当申小甲三人刚刚进入营帐时,喧哗忽地停顿下来,所有人的目光都齐刷刷地聚焦在三人身上,尤其在一头黑白短发的申小甲脸上停留的时间最多。但这样的停顿并没有持续太长时间,短短几息之后,喧哗再次鼎沸,所有将军校尉又都各自端着酒碗痛饮起来。
申小甲顿时愣在原地,在晏齐的轻咳几声后猛然惊醒,快步来到红毯中心,对着正上方的那名大将拱手行礼道,“末将申小甲拜见镇北大将军!”
镇北大将军朱怀仁端着酒碗,嘬了一口,瞥了一眼申小甲,并不回应,而是对晏齐招了招手道,“绿袍儿,快些坐过来,与为父一同畅饮!”
晏齐嘿嘿一笑,一边朝着离朱怀仁最近的桌案走去,一边指了指申小甲和陌春风,高声道,“爹!他们就是孩儿之前跟您说的那两位朋友,黑白短发的叫申小甲,一头银丝的叫陌春风。您可别小看他们,就这营帐内,能干翻他俩的也就您一人,其他人能走上五个回合就不错了!”

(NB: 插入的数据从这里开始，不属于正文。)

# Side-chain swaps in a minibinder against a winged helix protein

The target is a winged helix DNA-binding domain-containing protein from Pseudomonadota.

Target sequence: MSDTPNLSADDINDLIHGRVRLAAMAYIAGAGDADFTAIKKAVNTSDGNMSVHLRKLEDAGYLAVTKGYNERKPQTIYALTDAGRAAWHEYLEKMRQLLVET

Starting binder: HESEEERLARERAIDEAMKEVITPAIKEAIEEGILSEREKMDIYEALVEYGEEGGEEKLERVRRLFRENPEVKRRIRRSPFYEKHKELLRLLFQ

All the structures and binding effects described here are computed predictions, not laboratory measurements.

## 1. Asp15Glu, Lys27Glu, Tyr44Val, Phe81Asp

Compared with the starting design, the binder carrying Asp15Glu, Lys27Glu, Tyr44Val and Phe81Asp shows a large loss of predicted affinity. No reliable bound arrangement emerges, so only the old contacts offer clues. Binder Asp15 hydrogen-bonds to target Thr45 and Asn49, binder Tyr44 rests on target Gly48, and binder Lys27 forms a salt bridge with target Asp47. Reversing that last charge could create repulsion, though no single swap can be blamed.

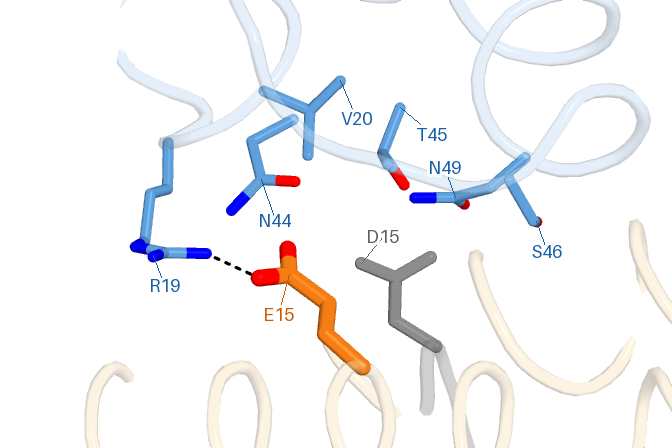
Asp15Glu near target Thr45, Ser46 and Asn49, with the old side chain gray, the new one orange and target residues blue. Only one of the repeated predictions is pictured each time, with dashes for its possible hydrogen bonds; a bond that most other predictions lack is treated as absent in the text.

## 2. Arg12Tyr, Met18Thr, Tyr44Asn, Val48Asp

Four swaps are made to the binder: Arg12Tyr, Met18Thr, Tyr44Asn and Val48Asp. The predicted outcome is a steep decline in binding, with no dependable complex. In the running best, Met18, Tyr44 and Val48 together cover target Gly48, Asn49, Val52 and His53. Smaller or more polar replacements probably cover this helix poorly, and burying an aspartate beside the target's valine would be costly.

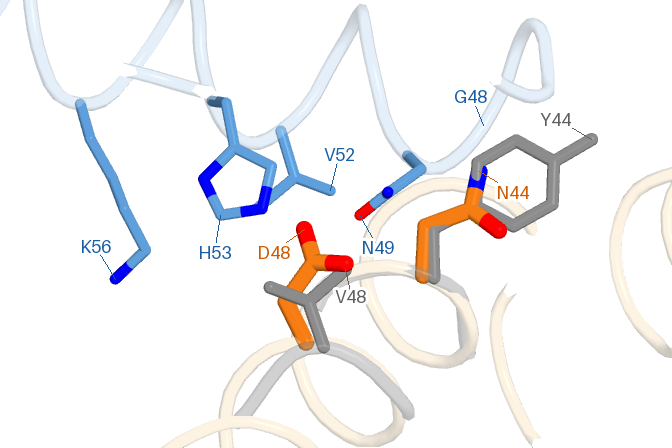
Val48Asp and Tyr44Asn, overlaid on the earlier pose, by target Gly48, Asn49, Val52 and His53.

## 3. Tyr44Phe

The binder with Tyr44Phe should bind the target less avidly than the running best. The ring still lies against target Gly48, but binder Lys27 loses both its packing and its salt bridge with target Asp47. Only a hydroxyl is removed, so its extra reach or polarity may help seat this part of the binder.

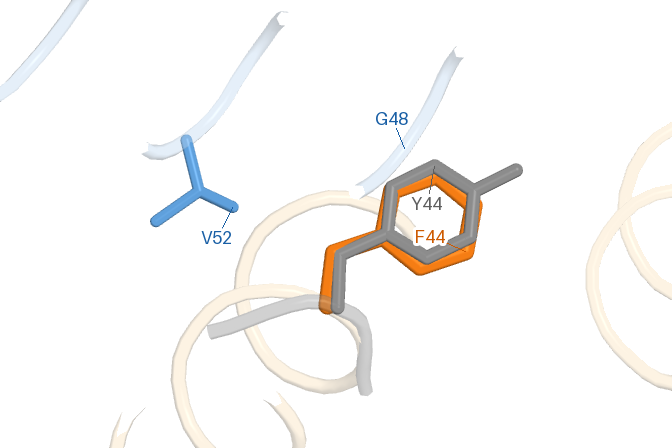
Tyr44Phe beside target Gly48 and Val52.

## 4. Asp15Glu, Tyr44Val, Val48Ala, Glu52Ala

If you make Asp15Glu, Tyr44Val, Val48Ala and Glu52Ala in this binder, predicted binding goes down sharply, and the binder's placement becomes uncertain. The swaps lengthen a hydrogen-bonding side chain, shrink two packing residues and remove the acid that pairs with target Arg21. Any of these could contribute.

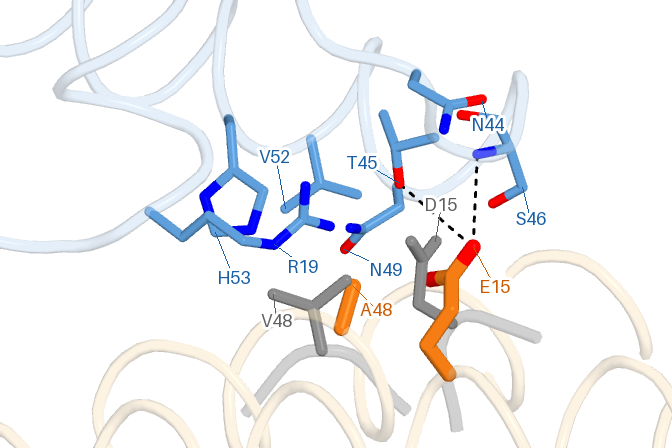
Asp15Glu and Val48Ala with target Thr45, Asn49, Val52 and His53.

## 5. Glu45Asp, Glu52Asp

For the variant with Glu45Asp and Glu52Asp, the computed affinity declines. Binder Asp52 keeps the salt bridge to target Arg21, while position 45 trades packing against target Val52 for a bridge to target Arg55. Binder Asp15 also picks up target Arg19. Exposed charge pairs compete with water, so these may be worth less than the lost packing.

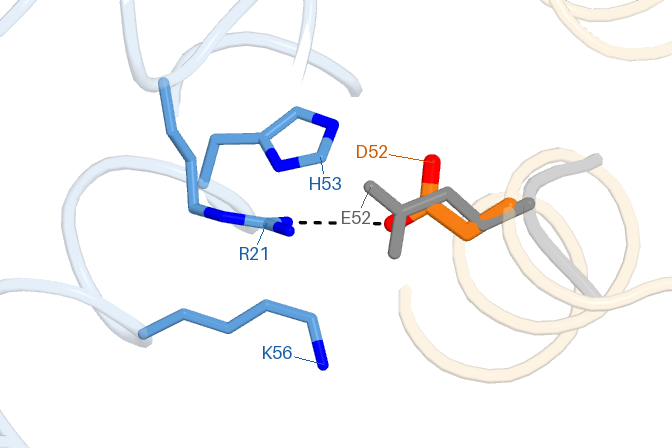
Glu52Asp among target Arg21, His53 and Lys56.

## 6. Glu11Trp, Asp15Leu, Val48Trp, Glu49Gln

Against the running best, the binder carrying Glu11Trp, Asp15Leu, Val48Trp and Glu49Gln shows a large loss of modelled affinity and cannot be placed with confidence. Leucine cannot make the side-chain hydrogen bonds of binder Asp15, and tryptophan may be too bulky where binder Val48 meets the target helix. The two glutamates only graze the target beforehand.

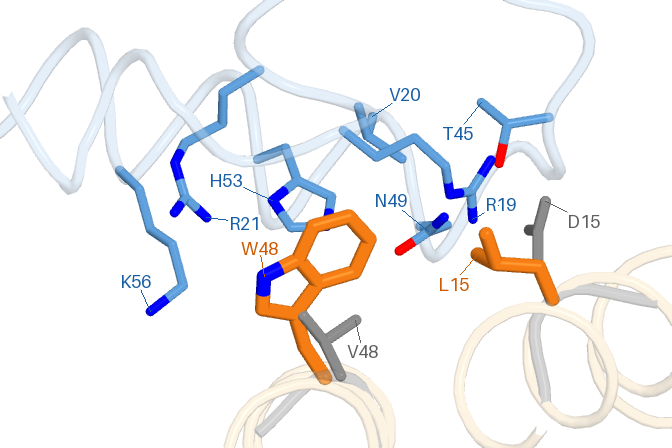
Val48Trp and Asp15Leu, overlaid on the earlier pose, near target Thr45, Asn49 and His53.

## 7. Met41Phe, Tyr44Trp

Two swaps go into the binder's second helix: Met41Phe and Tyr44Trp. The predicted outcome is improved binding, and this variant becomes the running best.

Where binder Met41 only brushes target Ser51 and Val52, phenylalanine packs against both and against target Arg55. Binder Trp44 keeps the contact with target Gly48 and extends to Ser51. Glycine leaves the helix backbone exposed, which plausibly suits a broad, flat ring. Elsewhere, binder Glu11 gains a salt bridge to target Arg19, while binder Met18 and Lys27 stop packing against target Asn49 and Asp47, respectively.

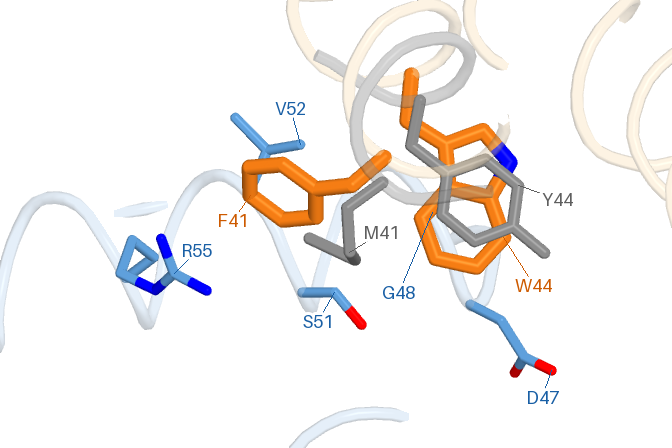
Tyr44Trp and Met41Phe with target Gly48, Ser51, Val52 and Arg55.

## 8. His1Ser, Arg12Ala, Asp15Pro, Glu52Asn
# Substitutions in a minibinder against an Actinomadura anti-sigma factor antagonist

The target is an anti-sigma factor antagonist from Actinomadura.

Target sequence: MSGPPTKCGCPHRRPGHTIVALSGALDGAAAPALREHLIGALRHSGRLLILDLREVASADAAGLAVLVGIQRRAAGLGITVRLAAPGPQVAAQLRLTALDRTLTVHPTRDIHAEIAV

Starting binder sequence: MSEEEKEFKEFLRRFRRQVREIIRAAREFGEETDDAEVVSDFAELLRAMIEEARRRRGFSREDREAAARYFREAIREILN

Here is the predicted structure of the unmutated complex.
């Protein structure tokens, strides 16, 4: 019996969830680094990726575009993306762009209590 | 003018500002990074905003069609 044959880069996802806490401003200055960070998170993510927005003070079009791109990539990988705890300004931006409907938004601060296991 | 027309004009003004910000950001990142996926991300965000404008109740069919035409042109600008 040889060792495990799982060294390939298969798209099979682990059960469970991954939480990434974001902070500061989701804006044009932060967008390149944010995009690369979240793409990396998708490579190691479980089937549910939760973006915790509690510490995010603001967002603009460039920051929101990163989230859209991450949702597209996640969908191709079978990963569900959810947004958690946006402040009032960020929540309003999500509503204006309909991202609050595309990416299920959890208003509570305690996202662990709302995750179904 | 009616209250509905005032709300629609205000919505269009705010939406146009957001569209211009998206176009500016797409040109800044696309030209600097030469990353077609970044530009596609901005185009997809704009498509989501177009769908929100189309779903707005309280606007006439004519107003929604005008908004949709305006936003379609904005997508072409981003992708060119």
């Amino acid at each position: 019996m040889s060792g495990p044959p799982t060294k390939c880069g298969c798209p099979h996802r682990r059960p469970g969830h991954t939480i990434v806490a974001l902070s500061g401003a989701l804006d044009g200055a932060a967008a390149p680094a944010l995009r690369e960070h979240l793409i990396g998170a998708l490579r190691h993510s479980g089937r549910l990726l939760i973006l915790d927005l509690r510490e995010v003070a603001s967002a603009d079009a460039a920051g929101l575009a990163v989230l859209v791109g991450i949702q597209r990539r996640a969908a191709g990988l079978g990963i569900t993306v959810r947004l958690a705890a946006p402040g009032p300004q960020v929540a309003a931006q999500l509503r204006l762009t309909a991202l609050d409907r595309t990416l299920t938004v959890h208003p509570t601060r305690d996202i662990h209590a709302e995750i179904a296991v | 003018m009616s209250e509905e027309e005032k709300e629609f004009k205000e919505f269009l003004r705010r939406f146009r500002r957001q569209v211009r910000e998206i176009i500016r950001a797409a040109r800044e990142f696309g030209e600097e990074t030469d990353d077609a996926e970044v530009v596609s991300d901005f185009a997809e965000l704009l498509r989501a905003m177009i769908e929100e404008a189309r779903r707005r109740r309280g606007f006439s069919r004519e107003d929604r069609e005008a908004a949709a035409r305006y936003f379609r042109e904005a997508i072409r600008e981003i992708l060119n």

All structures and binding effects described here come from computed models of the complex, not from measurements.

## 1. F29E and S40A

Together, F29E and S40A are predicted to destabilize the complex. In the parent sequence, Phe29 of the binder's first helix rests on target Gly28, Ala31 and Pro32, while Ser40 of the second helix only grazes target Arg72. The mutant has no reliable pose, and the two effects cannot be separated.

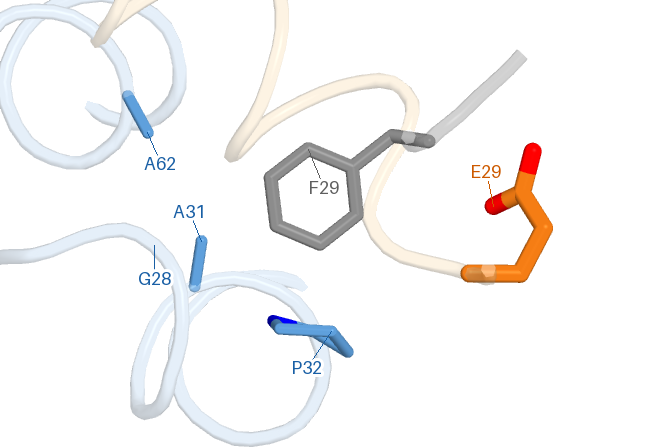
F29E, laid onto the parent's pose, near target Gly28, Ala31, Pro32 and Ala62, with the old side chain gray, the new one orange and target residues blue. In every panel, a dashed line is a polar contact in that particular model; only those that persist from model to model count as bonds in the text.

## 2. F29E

朱怀仁闻言斜眼又看了申小甲一眼,最后却将目光钉在陌春风身上,淡淡道,“风神一族倒是出了个不一般的人物……”指了指右侧的一方桌案,嘴角微微上扬,“御风使请坐,当初本将军与匈奴大战时,风神一族曾帮了不少忙,是我镇北军最为要好的朋友之一,你来到我这儿就跟到家了一般,莫要拘束!”
陌春风淡然一笑,轻轻地点了点头,双手背负身后,踱步来到朱怀仁所指的桌案旁,一展白衫后摆,懒懒坐下,随即便自顾自地斟满一碗酒,默默啜饮着。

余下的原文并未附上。